Dynamic Event-Triggered Reinforcement Learning-Based Consensus Tracking of Nonlinear Multi-Agent Systems

In this paper, we present a novel approach to address the event-triggered optimized consensus tracking control problem in a class of uncertain nonlinear multi-agent systems (MASs). To optimize control performance, we employ an adaptive reinforcement learning (RL) algorithm based on the actor-critic architecture and utilize the backstepping method. The proposed RL-based optimized controller employs a novel event-triggered strategy, dynamically adjusting sampling errors online to reduce communication resource usage and computational complexity through the intermittent transmission of state signals. We establish the boundedness of all signals in the closed-loop MAS through stability analysis using the Lyapunov method, and demonstrate the prevention of Zeno behavior.
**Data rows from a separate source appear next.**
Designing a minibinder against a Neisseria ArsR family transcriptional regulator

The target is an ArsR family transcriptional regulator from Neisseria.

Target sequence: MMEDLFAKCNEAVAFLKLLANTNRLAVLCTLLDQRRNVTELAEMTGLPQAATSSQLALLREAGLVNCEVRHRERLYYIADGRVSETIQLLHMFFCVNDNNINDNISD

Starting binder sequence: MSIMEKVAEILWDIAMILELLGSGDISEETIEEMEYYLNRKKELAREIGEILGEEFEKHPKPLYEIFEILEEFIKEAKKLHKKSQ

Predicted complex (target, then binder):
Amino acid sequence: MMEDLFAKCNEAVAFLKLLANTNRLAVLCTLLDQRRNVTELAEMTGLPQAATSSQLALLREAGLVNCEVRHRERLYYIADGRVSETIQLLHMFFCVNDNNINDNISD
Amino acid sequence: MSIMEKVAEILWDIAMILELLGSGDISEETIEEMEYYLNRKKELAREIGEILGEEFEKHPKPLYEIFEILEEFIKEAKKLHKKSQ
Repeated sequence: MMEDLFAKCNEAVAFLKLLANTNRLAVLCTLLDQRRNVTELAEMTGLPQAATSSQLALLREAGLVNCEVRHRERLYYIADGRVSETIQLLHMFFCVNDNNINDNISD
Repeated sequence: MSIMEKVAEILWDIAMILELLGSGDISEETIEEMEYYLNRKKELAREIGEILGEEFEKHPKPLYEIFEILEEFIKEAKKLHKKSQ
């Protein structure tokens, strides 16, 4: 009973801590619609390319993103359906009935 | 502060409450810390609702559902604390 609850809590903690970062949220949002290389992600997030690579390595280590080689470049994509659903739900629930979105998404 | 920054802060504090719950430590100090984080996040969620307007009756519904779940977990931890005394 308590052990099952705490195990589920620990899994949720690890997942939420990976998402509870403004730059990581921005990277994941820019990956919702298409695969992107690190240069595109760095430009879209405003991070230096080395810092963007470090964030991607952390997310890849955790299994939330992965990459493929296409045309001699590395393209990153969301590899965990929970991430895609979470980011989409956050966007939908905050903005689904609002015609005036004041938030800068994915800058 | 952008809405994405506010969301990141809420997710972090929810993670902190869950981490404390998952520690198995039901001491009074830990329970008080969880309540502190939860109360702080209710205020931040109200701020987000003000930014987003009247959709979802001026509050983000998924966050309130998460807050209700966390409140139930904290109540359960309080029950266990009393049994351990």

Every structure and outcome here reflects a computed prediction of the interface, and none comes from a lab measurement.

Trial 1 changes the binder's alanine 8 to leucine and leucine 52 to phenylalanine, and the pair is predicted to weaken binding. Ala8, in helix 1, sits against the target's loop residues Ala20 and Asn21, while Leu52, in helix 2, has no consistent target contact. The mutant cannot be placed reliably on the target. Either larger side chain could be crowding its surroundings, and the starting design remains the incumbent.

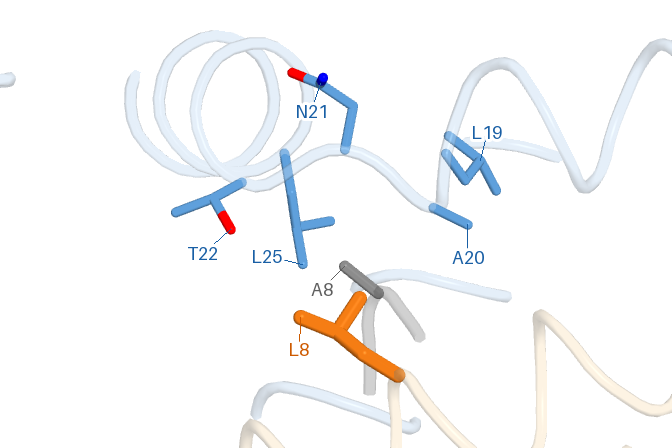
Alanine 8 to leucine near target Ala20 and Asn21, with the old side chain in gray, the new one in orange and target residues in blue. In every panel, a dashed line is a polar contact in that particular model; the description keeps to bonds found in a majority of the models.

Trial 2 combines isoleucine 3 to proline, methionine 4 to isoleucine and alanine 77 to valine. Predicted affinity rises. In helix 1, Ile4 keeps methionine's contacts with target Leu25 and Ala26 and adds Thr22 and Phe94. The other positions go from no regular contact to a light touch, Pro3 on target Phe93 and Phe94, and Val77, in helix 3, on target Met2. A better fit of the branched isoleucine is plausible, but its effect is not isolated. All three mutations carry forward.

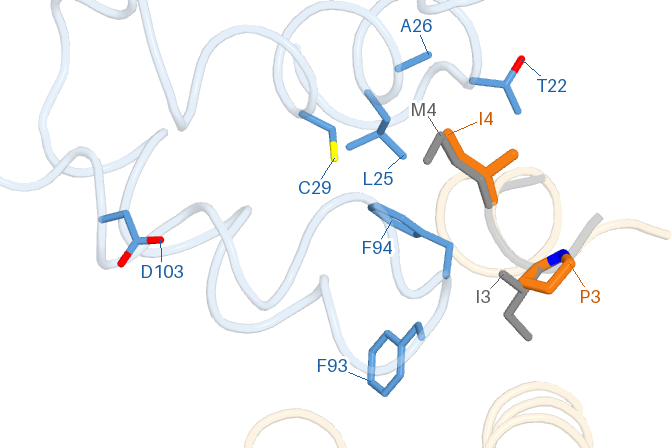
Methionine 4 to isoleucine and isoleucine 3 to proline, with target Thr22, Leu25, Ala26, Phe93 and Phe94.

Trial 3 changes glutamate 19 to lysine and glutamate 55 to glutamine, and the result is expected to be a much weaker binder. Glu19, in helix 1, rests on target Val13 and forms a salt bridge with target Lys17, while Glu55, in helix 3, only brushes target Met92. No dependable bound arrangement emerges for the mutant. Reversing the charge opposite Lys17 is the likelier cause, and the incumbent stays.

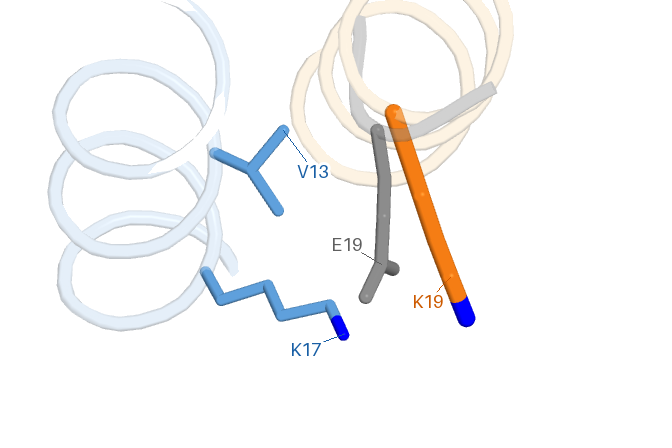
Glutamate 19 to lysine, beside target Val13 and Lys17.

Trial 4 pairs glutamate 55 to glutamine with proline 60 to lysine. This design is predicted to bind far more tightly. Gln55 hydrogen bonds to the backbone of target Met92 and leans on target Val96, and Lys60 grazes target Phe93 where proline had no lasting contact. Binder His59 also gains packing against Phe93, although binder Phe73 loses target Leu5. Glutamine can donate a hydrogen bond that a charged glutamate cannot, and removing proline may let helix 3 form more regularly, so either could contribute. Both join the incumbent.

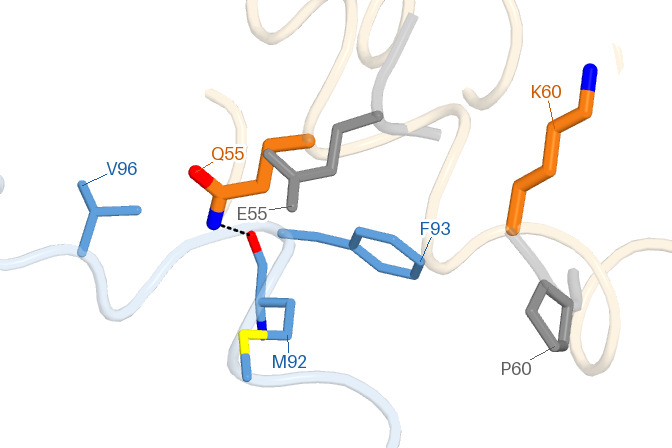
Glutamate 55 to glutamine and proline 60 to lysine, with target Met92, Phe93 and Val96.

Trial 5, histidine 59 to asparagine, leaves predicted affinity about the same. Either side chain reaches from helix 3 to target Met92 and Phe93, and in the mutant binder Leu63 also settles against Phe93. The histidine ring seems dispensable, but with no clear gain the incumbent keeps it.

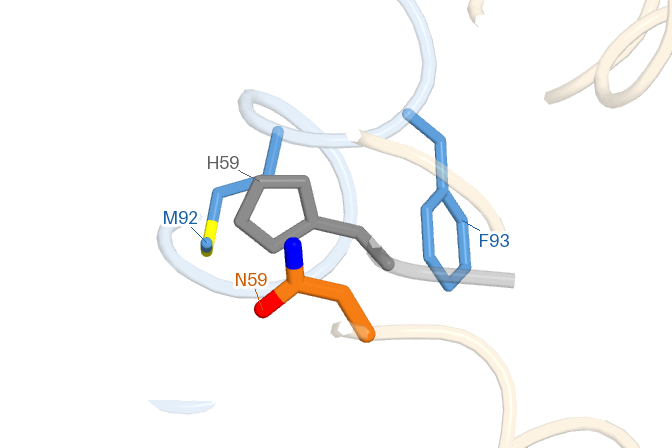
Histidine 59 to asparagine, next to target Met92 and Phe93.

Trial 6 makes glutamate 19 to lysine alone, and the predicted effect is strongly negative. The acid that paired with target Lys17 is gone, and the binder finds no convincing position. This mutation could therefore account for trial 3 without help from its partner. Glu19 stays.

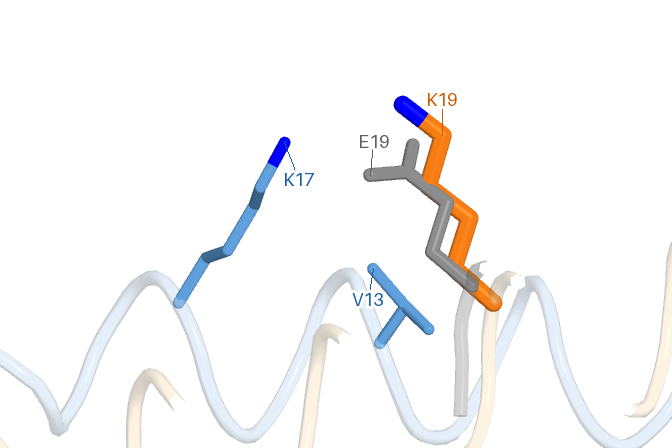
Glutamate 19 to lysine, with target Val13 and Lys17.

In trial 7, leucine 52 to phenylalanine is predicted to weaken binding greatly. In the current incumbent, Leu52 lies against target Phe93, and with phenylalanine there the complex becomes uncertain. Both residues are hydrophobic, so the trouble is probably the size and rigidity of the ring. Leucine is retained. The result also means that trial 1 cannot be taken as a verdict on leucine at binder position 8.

Numerical simulations of a practical multi-electromechanical system are provided to validate the effectiveness of the proposed scheme.

Automated summary

In this paper, a novel approach is proposed to address the event-triggered optimized consensus tracking control problem in a class of uncertain nonlinear multi-agent systems (MASs). An adaptive reinforcement learning algorithm based on the actor-critic architecture and the backstepping method is utilized to optimize control performance. The proposed optimized controller employs a novel event-triggered strategy to dynamically adjust sampling errors online and reduce communication resource usage and computational complexity.